2. (a) Terao, Y.; Tsuji, K.; Murata, M.; Achiwa, K.; Nishio, T.; Watanabe, N.; Seto, K.; Achiwa, K. CPB 1989, 37, 1653. (b) Ottolina, G.; Carrea, G.; Riva, S. JOC 1990, 55, 2366. (c) Nicotra, F.; Riva, S.; Secundo, F.; Zucchelli, L. SC 1990, 20, 679.
3. Friour, G.; Cahiez, G.; Normant, J. F. S 1985, 50.
4. Gammill, R. B.; Hyde, B. R. JOC 1983, 48, 3863.
5. Bunce, R. A.; Dowdy, E. D. SC 1990, 20, 3007.
6. (a) Murray, W. V.; Wachter, M. P. JOC 1990, 55, 3424. (b) FF 1981, 9, 82.
7. (a) Merényi, F.; Nilsson, M. OS 1972, 52, 1. (b) Naora, H.; Ohnuki, T.; Nakamura, A. CL 1988, 143.
8. (a) Quallich, G. J.; Williams, M. T.; Friedmann, R. C. JOC 1990, 55, 4971. (b) Murakami, Y.; Tani, M.; Ariyasu, T. Nishiyama, C.; Watanabe, T.; Yokoyama, Y. H 1988, 27, 1855. (c) Rao, Y. S.; Kretchmer, R. A. OPP 1971, 3, 177. (d) Zheng, G-C; Kojima, T.; Kakisawa, H. H 1988, 27, 1341. (e) Rahman, U.; Torre, M. C. LA 1968, 718, 136.
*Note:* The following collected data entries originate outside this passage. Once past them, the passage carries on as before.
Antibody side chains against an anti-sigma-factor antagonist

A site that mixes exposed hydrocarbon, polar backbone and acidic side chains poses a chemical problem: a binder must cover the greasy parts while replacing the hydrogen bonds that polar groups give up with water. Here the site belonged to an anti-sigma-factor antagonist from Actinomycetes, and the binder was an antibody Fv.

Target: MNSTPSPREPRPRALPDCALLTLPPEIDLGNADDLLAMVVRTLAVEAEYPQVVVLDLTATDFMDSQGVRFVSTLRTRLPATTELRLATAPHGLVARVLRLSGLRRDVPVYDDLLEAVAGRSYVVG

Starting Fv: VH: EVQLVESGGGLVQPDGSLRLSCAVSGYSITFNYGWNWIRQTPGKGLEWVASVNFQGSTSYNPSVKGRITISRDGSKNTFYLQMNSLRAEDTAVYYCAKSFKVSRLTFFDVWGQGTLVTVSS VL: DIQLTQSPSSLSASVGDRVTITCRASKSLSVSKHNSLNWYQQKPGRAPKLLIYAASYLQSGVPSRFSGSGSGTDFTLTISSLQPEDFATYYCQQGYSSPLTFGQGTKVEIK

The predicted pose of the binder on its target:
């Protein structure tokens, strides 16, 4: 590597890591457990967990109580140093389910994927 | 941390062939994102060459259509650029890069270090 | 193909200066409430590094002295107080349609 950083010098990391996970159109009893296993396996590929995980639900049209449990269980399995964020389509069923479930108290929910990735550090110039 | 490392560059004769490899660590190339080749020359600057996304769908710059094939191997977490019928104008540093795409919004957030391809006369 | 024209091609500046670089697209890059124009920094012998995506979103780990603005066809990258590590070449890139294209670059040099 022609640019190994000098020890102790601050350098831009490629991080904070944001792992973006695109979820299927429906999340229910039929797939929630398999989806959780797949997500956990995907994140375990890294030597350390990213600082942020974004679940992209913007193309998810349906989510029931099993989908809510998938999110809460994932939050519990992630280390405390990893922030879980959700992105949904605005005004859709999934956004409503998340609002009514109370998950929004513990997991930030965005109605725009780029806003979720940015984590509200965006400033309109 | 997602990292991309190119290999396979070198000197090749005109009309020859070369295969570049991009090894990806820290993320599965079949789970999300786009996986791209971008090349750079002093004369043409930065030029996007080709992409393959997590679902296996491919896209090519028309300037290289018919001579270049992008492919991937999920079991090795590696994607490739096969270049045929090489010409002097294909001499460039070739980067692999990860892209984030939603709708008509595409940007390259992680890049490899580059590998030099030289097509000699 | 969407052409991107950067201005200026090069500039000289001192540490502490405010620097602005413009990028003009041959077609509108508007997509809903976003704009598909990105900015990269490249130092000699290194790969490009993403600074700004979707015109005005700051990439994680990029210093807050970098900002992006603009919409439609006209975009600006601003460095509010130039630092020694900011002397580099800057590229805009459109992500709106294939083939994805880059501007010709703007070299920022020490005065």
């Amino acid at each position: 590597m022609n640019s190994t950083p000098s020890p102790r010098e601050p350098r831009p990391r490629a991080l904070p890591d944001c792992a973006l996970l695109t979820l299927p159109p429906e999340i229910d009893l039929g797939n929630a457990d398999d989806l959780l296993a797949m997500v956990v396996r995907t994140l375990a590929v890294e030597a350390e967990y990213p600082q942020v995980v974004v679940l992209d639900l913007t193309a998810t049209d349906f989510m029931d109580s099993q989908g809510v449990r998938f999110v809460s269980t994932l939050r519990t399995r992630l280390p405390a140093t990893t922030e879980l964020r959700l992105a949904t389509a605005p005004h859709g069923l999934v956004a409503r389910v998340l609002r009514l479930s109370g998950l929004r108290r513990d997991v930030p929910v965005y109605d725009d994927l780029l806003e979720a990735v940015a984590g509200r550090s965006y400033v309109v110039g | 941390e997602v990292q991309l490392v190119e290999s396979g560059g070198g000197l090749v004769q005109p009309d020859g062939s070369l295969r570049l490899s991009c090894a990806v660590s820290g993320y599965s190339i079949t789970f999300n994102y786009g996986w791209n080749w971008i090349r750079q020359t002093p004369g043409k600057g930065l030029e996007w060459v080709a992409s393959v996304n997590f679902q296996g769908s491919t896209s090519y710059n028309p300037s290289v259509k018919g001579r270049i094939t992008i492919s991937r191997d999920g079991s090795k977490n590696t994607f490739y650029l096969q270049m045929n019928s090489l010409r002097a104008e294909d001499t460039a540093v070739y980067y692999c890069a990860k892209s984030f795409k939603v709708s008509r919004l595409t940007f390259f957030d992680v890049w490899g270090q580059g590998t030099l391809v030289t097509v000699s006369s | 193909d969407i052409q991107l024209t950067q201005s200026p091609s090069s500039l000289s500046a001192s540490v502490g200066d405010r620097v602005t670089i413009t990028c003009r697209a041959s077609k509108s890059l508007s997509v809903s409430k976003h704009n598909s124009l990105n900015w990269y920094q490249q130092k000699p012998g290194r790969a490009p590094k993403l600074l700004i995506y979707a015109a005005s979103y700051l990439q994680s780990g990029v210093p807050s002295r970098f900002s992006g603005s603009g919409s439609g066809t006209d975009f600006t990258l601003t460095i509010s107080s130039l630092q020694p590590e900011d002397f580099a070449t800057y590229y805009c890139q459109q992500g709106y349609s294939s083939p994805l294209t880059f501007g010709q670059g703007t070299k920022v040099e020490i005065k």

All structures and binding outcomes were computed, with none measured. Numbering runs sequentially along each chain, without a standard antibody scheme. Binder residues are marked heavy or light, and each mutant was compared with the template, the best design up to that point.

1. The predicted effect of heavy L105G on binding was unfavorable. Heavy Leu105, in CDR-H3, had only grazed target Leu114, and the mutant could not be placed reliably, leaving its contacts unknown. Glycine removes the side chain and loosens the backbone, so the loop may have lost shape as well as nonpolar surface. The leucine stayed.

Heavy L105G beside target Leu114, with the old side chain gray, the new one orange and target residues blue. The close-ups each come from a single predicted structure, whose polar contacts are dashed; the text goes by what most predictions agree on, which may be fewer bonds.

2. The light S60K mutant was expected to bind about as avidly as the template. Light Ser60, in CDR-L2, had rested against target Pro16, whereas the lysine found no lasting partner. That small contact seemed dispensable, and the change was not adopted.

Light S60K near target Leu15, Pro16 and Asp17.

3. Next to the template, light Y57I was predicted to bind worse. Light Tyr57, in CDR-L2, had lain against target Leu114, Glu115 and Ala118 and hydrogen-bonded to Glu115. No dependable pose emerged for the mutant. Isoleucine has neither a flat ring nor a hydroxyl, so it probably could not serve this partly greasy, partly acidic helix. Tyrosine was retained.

9. (a) Takahashi, K.; Shibagaki, M.; Matsushita, H. BCJ 1992, 65, 262. (b) Hara, Y.; Wada, K. CL 1991, 553.
10. (a) Bailey, D.; Johnson, R. JOC 1970, 35, 3574. (b) Morand, P.; Kayser, M. CC 1976, 314. (c) Kayser, M.; Morand, P. CJC 1980, 58, 2484. (d) Bloomfield, J. J.; Lee, S. L. JOC 1967, 32, 3919. (e) Makhlouf, M. A.; Rickborn, B. JOC, 1981, 46, 4810.
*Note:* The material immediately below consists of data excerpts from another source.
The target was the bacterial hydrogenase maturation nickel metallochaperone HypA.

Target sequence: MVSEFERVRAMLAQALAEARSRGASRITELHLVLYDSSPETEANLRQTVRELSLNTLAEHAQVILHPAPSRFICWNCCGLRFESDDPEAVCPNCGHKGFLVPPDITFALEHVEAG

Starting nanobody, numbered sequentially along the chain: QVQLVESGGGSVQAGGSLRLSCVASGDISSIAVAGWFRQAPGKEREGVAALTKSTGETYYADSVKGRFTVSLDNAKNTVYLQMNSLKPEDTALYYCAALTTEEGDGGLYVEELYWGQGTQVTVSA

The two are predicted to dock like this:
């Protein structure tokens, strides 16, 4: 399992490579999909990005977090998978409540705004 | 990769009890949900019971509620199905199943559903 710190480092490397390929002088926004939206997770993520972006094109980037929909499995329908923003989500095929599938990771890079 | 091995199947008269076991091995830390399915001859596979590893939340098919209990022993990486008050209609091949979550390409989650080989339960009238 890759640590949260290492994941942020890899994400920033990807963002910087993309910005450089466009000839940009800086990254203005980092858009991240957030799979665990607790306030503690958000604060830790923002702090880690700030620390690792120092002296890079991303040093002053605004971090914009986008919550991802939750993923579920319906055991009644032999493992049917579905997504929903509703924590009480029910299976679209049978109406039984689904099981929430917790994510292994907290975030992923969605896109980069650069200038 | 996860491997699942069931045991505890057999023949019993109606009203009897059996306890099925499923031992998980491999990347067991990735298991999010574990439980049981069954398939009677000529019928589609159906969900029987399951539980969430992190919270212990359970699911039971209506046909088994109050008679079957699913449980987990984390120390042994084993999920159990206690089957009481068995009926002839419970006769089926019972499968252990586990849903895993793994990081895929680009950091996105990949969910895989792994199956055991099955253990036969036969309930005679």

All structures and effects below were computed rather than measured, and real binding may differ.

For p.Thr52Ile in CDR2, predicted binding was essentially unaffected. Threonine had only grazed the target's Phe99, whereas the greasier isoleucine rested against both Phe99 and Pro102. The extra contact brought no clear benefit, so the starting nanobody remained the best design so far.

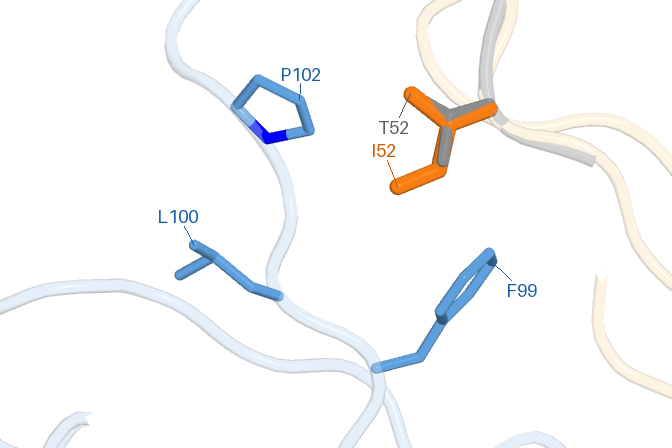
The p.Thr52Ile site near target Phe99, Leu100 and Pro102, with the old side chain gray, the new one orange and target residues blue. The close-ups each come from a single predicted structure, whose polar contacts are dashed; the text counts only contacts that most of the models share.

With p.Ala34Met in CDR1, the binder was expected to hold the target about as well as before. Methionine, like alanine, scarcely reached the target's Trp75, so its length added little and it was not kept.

11. (a) Murty, Y. V. S. N.; Pillai, C. N. TL 1990, 31, 6067. (b) Canonne, P.; Bélanger, D. CC 1980, 125. (c) Canonne, P.; Boulanger, R.; Angers, P. TL 1991, 32, 5861.
12. Mudryk, B.; Shook, C. A.; Cohen, T. JACS 1990, 112, 6389.
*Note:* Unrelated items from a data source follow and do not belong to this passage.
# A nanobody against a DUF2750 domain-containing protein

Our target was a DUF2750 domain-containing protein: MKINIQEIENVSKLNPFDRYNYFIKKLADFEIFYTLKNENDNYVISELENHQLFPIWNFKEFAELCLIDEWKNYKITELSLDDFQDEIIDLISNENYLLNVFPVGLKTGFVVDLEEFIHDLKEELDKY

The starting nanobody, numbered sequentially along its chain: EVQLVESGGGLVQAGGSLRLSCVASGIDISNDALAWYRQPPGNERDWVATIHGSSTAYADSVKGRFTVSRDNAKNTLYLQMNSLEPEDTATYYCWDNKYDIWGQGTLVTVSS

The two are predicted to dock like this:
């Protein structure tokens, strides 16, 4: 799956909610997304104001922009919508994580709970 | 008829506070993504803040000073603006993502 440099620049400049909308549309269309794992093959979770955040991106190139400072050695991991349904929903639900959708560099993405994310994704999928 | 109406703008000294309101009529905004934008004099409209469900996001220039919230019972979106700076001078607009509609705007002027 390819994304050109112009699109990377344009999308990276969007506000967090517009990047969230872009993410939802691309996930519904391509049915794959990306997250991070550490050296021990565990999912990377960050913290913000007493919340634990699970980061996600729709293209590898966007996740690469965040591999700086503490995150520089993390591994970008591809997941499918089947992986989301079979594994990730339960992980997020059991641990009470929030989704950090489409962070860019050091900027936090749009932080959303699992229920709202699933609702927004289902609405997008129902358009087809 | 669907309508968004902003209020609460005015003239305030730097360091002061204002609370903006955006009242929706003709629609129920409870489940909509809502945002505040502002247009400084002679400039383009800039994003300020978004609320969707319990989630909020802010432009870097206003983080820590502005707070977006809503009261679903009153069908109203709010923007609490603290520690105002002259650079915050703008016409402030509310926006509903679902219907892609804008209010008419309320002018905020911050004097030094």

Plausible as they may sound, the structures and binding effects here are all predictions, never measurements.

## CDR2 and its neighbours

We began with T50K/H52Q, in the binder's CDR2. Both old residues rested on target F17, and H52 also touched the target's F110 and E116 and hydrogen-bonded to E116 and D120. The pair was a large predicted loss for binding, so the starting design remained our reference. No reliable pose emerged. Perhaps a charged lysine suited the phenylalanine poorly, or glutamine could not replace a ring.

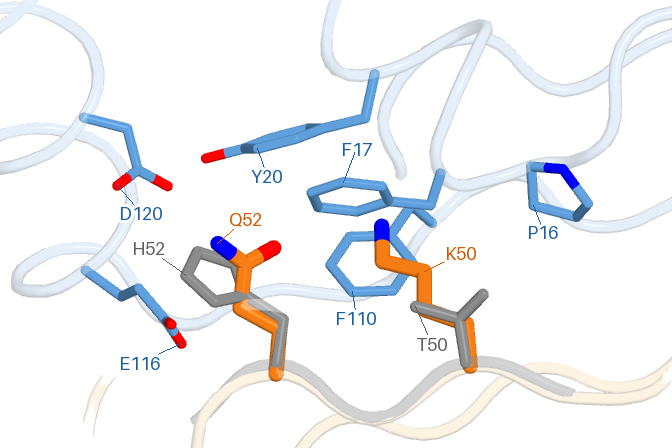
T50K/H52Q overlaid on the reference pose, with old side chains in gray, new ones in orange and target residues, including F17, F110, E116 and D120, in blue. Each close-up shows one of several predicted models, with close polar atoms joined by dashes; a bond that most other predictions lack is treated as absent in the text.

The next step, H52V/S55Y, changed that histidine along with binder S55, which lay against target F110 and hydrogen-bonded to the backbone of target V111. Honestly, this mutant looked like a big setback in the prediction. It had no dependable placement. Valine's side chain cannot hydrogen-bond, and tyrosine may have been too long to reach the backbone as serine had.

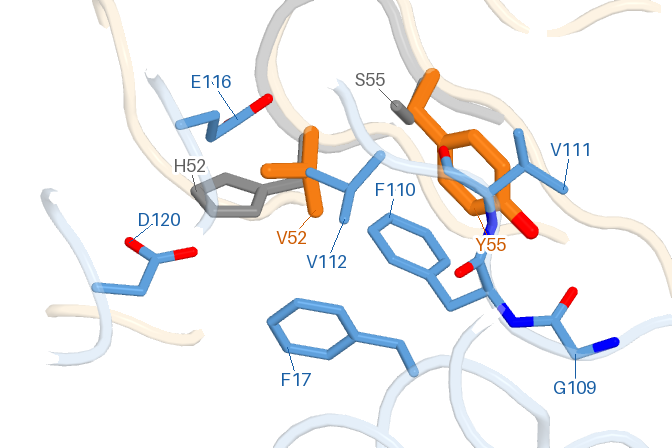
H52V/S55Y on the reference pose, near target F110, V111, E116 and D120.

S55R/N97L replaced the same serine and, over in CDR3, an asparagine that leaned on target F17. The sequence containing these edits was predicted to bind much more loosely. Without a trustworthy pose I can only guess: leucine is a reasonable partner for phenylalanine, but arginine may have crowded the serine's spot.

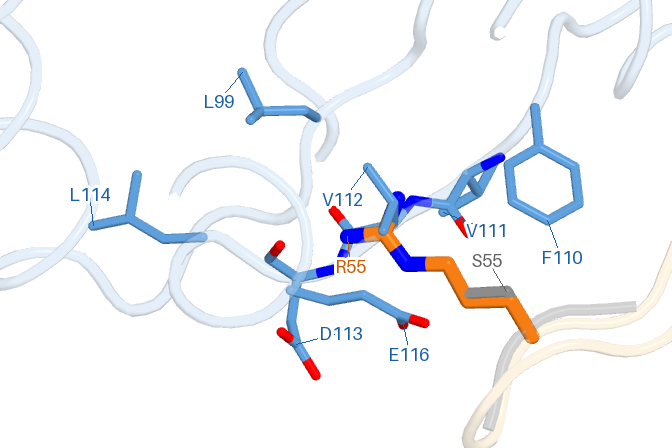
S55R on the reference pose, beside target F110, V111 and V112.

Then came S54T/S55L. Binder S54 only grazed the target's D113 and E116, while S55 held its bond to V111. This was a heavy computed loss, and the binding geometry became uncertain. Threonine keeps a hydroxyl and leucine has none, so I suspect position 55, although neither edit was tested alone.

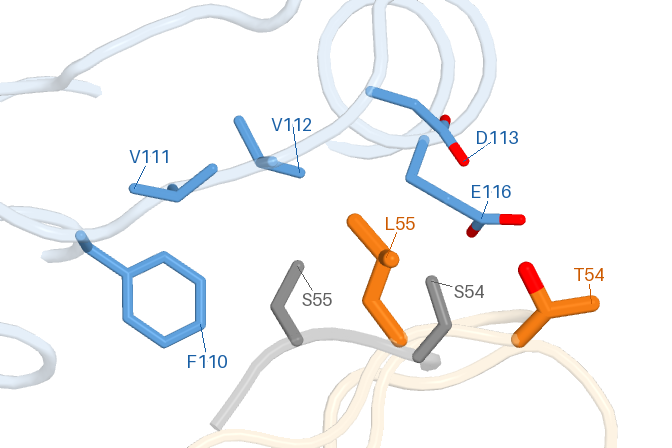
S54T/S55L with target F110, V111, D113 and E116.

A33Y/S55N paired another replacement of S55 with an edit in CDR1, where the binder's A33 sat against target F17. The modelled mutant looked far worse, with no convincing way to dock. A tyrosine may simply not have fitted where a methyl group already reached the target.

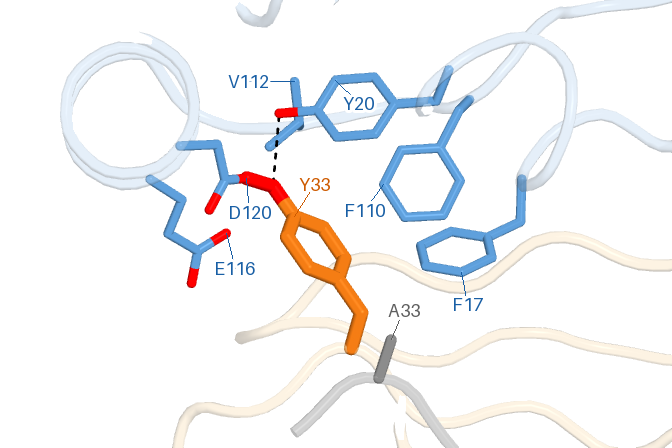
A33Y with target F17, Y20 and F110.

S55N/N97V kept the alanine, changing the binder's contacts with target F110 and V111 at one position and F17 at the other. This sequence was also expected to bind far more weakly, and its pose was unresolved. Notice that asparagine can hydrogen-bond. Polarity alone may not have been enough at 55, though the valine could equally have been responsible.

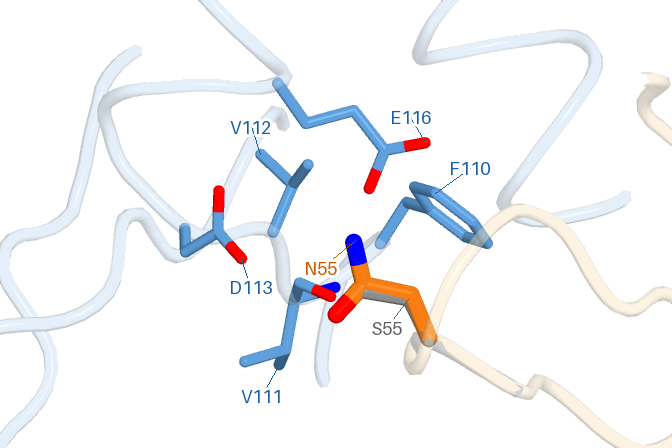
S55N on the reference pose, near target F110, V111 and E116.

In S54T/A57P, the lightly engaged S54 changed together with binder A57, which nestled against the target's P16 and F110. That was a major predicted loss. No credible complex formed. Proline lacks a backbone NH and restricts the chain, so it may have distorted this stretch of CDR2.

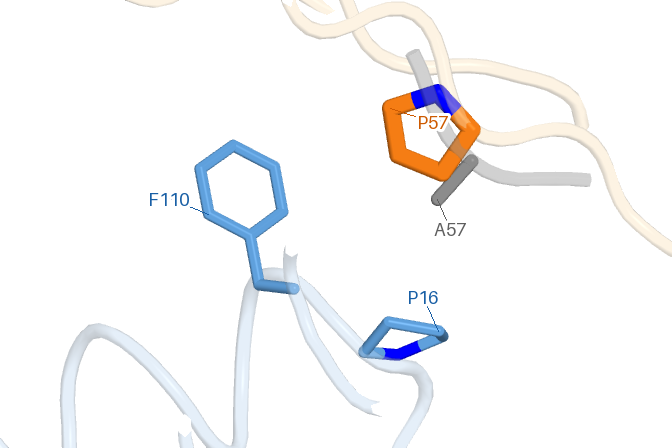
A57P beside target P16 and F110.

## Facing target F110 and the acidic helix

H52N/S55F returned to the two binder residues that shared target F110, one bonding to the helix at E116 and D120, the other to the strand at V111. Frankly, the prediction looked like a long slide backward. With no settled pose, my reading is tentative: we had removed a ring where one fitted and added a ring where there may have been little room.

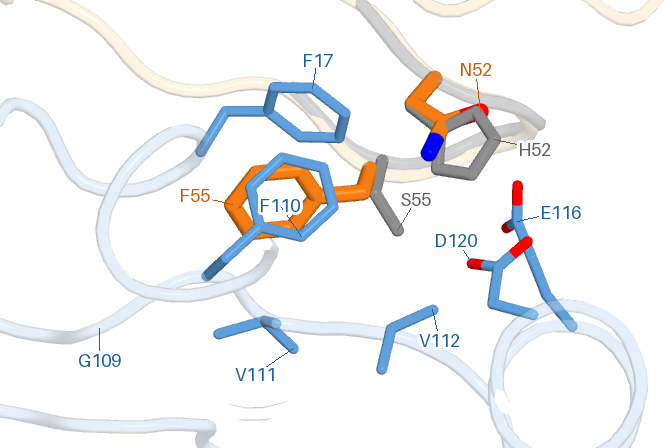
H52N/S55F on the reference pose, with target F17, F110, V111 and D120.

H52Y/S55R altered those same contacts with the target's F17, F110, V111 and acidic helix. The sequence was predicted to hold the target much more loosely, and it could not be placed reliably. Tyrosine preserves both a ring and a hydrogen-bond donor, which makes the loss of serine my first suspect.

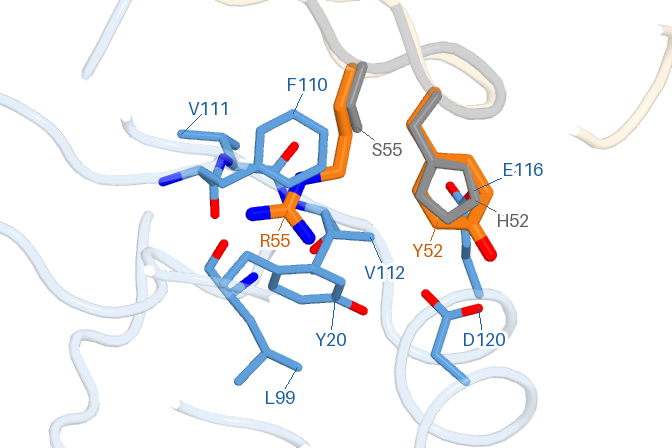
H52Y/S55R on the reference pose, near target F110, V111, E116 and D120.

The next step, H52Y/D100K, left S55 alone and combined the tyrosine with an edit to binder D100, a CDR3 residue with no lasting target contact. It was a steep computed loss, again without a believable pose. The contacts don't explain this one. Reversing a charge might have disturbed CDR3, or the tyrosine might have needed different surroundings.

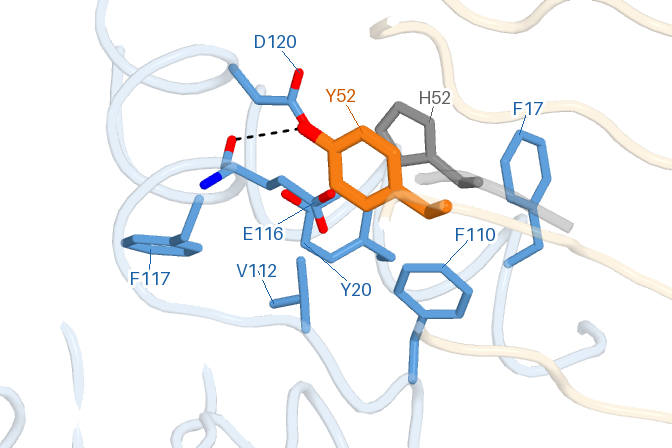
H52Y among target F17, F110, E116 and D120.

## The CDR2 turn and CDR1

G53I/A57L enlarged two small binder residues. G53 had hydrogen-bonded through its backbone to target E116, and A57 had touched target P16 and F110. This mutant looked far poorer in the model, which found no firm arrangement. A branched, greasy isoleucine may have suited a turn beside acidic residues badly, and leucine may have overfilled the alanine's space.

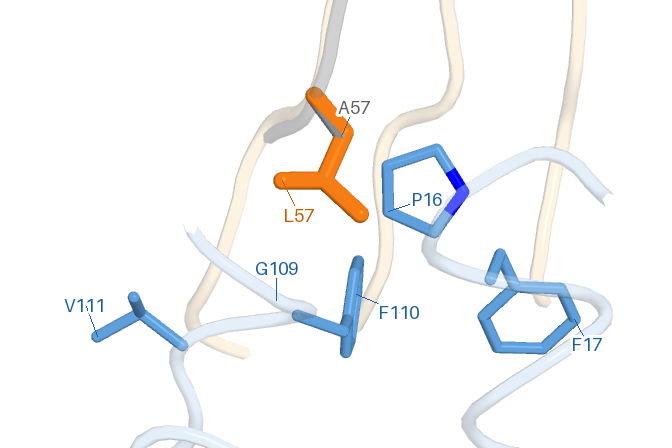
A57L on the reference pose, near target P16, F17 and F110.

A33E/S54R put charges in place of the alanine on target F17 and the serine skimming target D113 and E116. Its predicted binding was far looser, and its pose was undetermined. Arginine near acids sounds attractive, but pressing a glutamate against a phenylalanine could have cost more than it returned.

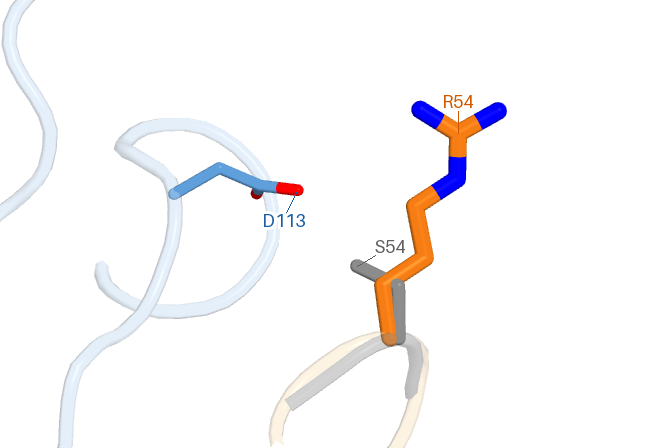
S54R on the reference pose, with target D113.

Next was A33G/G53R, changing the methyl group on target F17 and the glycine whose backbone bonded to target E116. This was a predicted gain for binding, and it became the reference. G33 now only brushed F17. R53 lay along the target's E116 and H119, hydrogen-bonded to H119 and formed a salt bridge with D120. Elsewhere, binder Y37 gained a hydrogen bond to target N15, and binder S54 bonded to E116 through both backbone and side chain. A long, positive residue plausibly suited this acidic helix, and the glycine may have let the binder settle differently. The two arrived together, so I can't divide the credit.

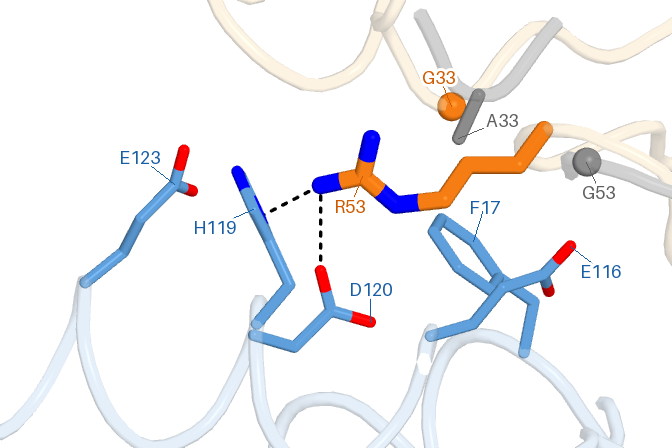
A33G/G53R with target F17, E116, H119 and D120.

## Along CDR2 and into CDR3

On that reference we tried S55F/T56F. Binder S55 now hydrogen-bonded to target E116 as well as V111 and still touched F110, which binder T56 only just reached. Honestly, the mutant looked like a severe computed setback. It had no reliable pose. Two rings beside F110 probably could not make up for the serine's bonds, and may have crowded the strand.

13. Minami, N.; Kuwajima, I. TL 1977, 1423.
14. Doyle, I. D.; Massy-Westropp, R. A.; Warren, R. F. O. S 1986, 845.
15. Schwarz, K-H; Kleiner, K.; Lugwig, R.; Schick, H. JOC 1992, 57, 4013.
16. (a) Buchanan, G.; Gustafson, A. JOC 1973, 38, 2910. (b) Wang, S.; Morrow, G. W.; Swenton, J. S. JOC 1989, 54, 5364.